【問題 2】
反社会的勢力による被害の防止に関する次の①〜④の記述のうち、その内容が適切なものを1つだけ選び、解答欄にその番号をマークしなさい。
① 貸金業者向けの総合的な監督指針(以下、本問において「監督指針」という)では、監督当局は、貸金業者を監督するに当たって、貸金業者が、反社会的勢力による不当要求が発生した場合の対応を総括する部署(反社会的勢力対応部署)を整備し、反社会的勢力による被害を防止するための一元的な管理態勢が構築され、機能しているかに留意するものとされている。
② 監督指針では、監督当局は、貸金業者を監督するに当たって、貸金業者が、反社会的勢力であることを知らずに関係を有してしまった場合には、反社会的勢力であることが判明した後は、合理的な理由がない限り、資金提供等を行わないこととしているかに留意するものとされている。
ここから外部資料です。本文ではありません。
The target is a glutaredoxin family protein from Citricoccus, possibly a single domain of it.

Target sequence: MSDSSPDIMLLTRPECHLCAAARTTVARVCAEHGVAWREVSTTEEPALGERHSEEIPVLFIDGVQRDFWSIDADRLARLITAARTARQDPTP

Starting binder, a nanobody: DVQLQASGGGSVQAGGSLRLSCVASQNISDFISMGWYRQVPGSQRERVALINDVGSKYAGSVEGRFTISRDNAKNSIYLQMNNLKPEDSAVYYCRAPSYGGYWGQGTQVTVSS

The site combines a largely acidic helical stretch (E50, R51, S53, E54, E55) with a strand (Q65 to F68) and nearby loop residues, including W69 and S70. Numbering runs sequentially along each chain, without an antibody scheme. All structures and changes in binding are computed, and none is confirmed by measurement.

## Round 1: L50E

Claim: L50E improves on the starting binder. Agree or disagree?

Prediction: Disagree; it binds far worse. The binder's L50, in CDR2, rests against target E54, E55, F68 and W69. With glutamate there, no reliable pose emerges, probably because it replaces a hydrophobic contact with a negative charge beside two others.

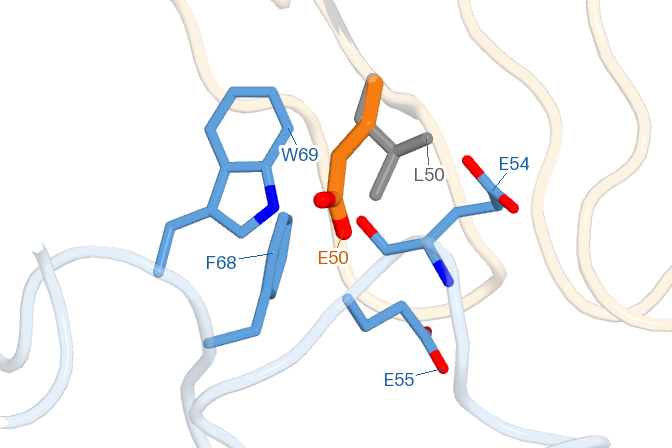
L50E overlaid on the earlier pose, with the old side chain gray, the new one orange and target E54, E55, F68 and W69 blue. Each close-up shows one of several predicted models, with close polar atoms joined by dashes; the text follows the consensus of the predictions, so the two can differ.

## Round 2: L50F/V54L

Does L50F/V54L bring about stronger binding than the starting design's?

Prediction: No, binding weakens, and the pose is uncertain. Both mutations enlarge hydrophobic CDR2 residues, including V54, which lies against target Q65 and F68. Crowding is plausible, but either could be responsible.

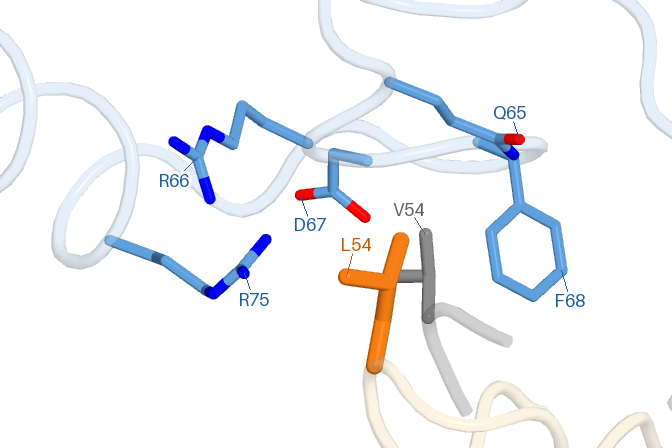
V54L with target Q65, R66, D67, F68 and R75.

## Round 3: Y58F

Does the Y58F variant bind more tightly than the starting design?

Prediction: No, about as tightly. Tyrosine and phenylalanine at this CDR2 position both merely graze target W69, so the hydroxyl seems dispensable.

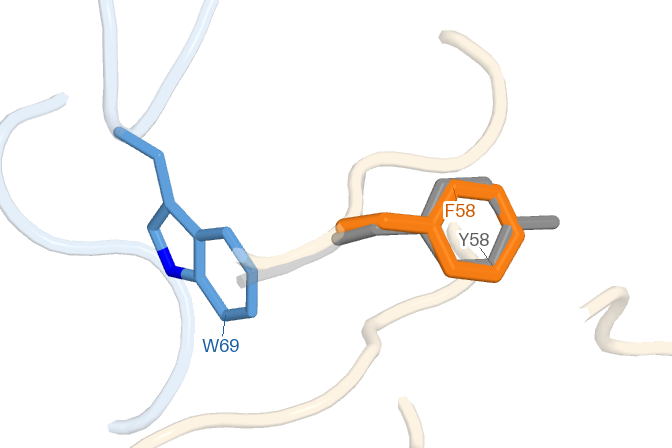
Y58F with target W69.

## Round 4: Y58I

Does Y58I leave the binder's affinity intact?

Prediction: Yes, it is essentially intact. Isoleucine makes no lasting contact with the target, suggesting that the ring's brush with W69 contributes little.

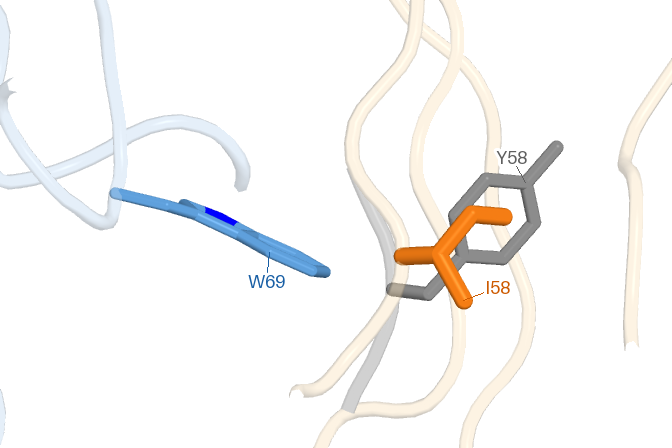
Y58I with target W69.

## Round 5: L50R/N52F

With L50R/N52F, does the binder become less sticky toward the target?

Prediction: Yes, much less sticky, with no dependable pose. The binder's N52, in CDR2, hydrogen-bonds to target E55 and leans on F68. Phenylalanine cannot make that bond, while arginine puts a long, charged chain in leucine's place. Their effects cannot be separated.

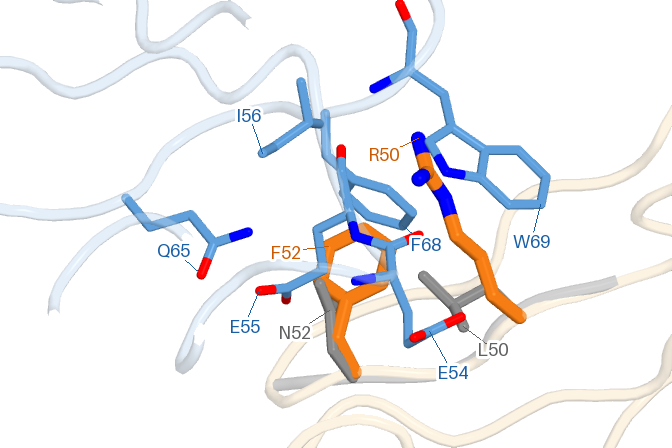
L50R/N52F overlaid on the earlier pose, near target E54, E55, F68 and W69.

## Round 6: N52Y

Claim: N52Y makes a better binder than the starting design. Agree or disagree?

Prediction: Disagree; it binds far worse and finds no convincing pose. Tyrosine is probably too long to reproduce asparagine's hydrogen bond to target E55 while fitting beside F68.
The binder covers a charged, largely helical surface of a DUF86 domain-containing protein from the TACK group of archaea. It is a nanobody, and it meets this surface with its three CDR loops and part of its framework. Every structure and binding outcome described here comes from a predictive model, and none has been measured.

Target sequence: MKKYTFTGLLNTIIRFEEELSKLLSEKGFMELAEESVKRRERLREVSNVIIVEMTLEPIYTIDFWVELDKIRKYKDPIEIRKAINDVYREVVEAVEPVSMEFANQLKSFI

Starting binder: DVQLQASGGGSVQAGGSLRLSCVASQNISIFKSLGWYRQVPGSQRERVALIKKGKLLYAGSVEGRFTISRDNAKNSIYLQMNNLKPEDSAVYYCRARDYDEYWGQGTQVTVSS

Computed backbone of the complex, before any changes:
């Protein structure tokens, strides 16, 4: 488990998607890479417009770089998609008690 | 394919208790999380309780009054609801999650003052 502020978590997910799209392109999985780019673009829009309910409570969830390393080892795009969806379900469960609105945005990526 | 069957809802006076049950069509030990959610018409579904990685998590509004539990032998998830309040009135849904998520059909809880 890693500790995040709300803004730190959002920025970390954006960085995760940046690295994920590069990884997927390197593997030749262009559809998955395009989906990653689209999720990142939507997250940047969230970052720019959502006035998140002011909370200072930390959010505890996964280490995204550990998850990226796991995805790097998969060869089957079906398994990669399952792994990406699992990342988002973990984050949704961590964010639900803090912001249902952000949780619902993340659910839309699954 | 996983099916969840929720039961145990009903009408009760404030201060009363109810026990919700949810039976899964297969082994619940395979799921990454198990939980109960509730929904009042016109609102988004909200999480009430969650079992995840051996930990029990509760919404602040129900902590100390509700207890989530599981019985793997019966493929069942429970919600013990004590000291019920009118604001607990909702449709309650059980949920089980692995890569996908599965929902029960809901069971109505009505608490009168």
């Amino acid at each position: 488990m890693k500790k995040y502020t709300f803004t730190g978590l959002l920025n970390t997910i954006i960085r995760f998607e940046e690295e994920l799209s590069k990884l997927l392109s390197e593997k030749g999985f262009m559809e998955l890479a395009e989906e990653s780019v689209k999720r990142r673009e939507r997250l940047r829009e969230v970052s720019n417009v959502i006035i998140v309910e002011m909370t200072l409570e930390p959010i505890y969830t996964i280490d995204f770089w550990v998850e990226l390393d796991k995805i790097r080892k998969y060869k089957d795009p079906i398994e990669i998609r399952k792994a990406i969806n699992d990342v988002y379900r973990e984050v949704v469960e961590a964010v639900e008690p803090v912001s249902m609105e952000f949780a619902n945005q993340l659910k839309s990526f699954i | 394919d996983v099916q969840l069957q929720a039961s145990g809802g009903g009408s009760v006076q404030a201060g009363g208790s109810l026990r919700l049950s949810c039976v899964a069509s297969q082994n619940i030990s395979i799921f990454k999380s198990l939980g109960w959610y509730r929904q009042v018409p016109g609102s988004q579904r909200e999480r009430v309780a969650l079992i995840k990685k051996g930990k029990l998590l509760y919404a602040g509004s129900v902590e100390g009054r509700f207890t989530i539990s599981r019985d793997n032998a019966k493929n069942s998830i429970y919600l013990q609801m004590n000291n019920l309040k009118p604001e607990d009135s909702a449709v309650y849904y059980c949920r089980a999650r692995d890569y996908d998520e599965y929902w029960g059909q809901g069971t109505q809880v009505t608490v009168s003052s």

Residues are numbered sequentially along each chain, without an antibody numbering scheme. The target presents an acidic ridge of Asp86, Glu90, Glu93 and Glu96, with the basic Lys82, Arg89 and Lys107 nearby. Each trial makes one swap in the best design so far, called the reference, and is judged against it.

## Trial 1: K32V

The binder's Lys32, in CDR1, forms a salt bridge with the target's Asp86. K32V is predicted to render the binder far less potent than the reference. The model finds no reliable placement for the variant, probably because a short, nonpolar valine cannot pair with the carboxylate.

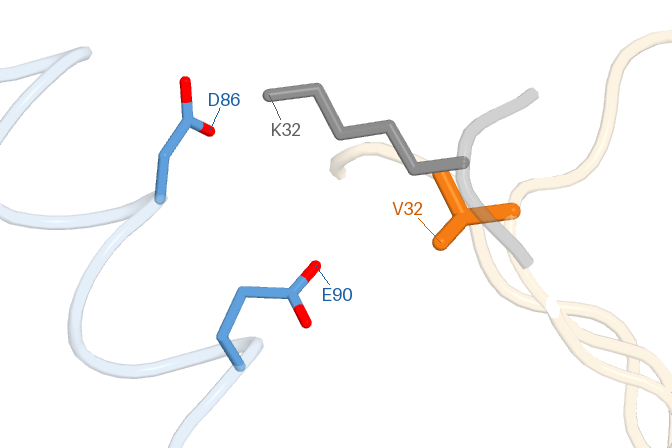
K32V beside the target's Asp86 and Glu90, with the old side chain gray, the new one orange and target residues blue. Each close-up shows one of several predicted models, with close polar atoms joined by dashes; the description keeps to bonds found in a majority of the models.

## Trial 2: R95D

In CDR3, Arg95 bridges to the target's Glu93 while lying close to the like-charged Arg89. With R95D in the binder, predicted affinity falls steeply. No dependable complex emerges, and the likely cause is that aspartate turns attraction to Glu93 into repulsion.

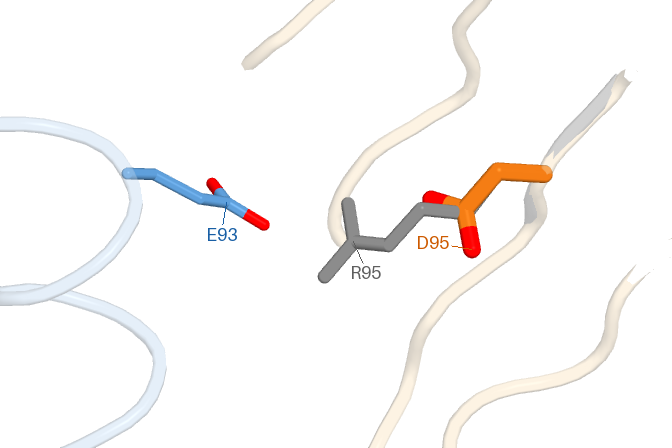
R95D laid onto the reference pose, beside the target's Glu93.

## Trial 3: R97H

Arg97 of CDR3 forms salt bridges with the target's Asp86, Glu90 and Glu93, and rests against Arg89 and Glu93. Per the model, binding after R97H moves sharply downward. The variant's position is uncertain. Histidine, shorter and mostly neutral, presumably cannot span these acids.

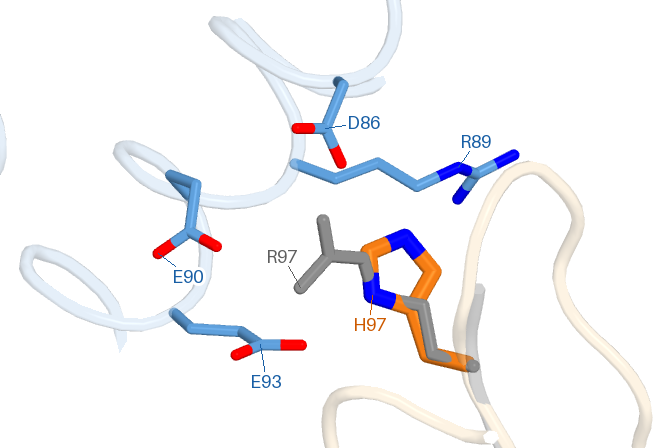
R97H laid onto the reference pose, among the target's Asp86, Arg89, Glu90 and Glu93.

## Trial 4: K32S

③ 監督指針では、暴力、威力と詐欺的手法を駆使して経済的利益を追求する集団又は個人である反社会的勢力をとらえるに際しては、暴力団や暴力団関係企業等といった属性要件に着目することなく、暴力的な要求行為、法的な責任を超えた不当な要求といった行為要件のみに着目することが重要であるとされている。
④ 監督指針では、監督当局は、貸金業者を監督するに当たって、貸金業者が、反社会的勢力から不当要求がなされた場合には、担当者や担当部署だけに任せることなく経営陣が適切に関与し、組織として対応することとし、その際の対応として、報復等による被害の拡大が予想される民事上の法的対抗手段を講じてはならず、直ちに被害届を提出するなど、迅速に刑事事件化することとしているかに留意するものとされている。
【正解】 ①
①(○)反社会的勢力との取引が判明した場合及び反社会的勢力による不当要求がなされた場合等において、当該情報を反社会的勢力対応部署へ迅速かつ適切に報告・相談する体制となっているか。また、反社会的勢力対応部署は、当該情報を迅速かつ適切に経営陣に対し報告する体制となっているか。さらに、反社会的勢力対応部署において実際に反社会的勢力に対応する担当者の安全を確保し担当部署を支援する体制となっているか(監督指針Ⅱ-2-6②ハ)。
②(×)反社会的勢力とは一切の関係をもたず、反社会的勢力であることを知らずに関係を有してしまった場合には、相手方が反社会的勢力であると判明した時点で可能な限り速やかに関係を解消するための態勢整備及び反社会的勢力による不当要求に適切に対応するための態勢整備について検証するものとしている(監督指針Ⅱ-2-6(1)主な着眼点)。
③(×)暴力、威力と詐欺的手法を駆使して経済的利益を追求する集団又は個人である「反社会的勢力」をとらえるに際しては、暴力団、暴力団関係企業、総会屋、社会運動標榜ゴロ、政治活動標榜ゴロ、特殊知能暴力集団等といった属性要件に着目するとともに、暴力的な要求行為、法的な責任を超えた不当な要求といった行為要件にも着目することが重要である(平成23年12月22日付警察庁次長通達「組織犯罪対策要綱」参照)。
④(×)反社会的勢力からの不当要求に対しては、あらゆる民事上の法的対抗手段を講ずるとともに、積極的に被害届を提出するなど、刑事事件化も躊躇しない対応を行うこととしているか。